Dick Johnson is Dead
Netflix

Un docu étonnant où une fille met en scène le décès de son père avant qu’il n’advienne. Drôle et touchant.

Dick Johnson a la maladie d’Alzheimer. Rien de très visible pour l’instant, juste quelques oublis ici et là. Mais sa fille, Kirsten Johnson, le sait : la maladie va lentement progresser jusqu’à faire de cet ancien psychiatre une coquille vide. Coup du sort terrible, sa mère est morte quelques années avant de la même affection. Alors Kirsten, documentariste (et notamment directrice de la photographie de Laura Poitras sur Citizenfour et Risk), décide de proposer à son père un drôle de film, où elle mettrait en scène sa mort dans des situations totalement rocambolesques...


Une vaste blague ? Un doigt d’honneur à la mort ? Plus que ça : présenté en début d’année au Festival de Sundance et fraîchement débarqué sur Netflix, Dick Johnson is Dead est un exercice d’exorcisme troublant et audacieux, une danse au bord de l’abîme où le malaise se taille la part du lion. Entre un faux enterrement où Dick gît dans son cercueil pendant que ses proches lui rendent hommage, et sa panique totale lors d’une scène de « mort » (alors qu’elle estime mal à quel point sa situation se dégrade, sa fille lui demande de se recouvrir de faux sang), le film en fait un peu beaucoup pour affirmer son angle, d’ailleurs assez rapidement mis de côté quand la maladie prend le pas.

Mais tout s’efface devant la personnalité rieuse de Dick, vieux monsieur obsédé par les gâteaux au chocolat et son fauteuil en cuir, à l’aise avec ses sentiments et conscient de décliner au jour le jour.
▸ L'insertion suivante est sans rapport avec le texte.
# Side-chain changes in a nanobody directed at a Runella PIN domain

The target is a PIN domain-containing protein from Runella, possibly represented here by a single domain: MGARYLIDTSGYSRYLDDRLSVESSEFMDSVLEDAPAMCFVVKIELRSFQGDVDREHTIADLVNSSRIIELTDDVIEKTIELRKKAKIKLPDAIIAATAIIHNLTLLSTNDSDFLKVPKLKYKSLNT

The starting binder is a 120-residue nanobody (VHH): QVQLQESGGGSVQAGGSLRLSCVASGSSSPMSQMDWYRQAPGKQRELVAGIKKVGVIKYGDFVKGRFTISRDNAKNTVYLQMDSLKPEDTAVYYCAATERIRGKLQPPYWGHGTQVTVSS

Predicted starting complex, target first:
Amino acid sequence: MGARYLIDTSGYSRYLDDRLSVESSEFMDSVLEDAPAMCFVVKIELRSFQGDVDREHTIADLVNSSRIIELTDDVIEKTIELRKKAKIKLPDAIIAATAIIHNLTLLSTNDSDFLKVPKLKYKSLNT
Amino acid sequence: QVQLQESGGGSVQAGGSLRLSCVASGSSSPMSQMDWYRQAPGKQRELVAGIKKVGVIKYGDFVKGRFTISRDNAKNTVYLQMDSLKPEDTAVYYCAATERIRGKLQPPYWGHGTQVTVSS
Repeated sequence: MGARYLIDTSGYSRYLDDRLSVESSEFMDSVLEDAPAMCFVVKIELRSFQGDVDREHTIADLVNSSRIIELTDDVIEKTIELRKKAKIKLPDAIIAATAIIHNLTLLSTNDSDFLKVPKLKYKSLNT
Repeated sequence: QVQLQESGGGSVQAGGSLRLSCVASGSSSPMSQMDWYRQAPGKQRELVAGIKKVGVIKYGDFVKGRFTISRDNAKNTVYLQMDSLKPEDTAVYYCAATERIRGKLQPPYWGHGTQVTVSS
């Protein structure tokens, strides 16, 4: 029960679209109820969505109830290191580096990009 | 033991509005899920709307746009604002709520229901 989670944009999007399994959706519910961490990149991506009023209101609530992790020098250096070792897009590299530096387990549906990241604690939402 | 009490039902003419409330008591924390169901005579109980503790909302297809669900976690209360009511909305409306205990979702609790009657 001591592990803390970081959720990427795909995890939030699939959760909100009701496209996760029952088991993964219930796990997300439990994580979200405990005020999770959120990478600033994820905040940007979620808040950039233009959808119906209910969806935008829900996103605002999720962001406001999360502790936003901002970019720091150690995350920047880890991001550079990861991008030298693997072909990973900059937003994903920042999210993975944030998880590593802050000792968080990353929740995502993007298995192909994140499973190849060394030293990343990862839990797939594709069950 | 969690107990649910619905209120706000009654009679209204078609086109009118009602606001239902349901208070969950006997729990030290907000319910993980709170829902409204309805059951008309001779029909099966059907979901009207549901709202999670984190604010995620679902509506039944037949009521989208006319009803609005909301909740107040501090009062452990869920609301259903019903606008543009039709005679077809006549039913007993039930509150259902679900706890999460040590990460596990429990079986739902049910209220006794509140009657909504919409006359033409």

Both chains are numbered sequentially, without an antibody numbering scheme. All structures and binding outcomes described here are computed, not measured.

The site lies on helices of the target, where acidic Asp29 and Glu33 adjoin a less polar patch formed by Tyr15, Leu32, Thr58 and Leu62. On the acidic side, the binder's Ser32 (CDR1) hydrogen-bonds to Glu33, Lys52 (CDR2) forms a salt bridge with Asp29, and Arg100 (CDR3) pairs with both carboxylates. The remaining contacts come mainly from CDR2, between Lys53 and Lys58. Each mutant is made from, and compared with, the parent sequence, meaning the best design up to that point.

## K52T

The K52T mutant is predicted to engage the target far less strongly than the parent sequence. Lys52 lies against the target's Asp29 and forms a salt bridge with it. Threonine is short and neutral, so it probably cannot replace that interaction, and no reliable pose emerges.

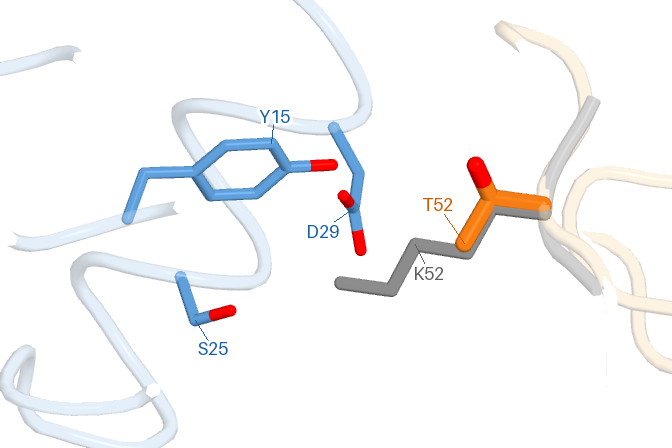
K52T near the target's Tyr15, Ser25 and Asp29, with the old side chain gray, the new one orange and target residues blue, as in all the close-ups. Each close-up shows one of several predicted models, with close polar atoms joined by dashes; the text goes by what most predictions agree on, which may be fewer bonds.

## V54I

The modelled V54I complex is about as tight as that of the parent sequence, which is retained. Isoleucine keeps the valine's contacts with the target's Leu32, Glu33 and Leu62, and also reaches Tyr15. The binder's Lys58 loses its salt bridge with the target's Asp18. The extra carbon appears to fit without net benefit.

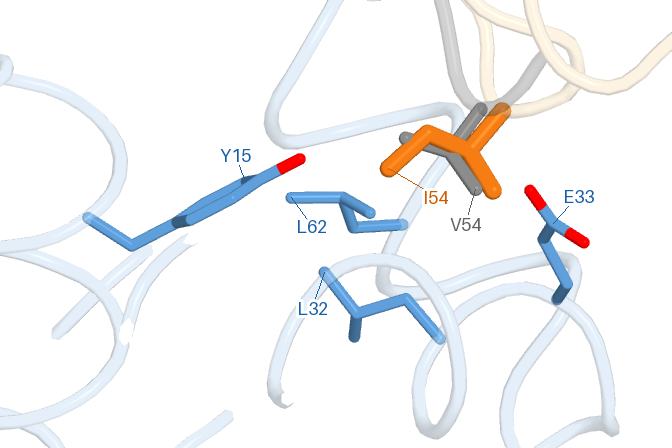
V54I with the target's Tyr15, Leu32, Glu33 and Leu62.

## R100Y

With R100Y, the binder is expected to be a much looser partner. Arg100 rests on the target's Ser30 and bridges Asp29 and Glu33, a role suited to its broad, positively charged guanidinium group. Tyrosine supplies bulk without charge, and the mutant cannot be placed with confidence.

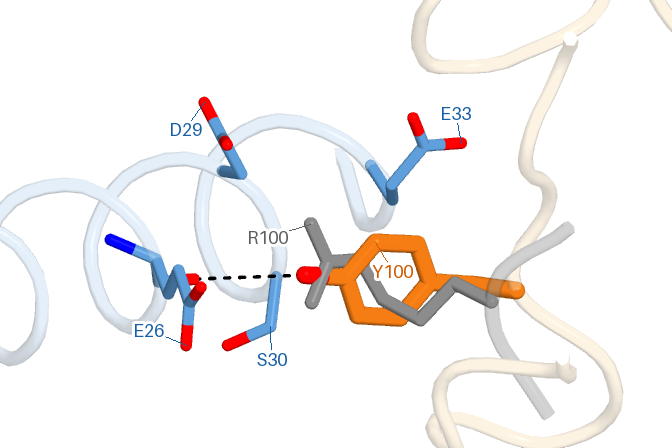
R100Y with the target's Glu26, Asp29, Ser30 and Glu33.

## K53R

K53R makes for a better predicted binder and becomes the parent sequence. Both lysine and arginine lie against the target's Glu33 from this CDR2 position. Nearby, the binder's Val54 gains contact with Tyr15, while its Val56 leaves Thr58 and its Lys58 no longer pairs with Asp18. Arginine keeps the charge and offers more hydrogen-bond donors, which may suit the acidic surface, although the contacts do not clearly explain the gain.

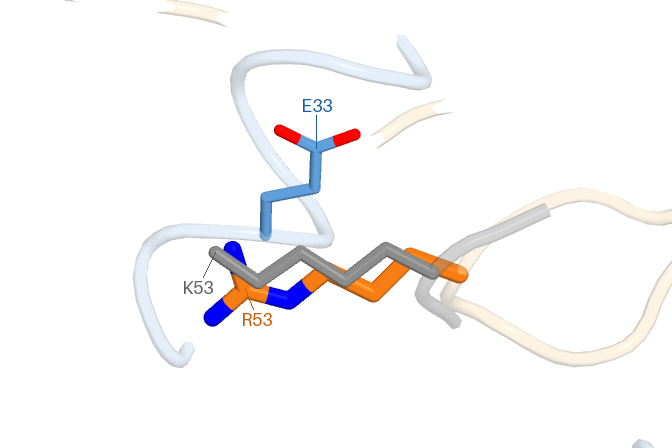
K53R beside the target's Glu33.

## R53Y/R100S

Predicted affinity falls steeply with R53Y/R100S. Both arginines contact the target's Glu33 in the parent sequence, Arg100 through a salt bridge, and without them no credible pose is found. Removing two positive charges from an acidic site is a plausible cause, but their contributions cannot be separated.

Préférant être mort de rire que mort tout court, Dick se décrit comme « plutôt bon pour vivre dans l’instant », forçant sa fille et le spectateur à accueillir à bras ouverts ses accès de tristesse et d’enthousiasme. Un type hors normes et incroyablement ordinaire à la fois.

Formellement aussi foutraque et baroque que l’esprit de son personnage principal, Dick Johnson is Dead s’amuse à alterner entre fiction (le film est entrecoupé de scènes un poil lourdingues, tournées en studio, où Dick arrive au paradis et danse avec Jésus et sa femme disparue) et réalité (des séquences de lucidité fugaces et bouleversantes). L’objectif de Kirsten Johnson est clair : utiliser tout ce que son art peut lui fournir comme outils afin de conjurer la mort, et d’encapsuler pour l’éternité l’essence de son père. Le résultat est parfois approximatif, mais à la fin, Kirsten gagne : Dick Johnson est immortel.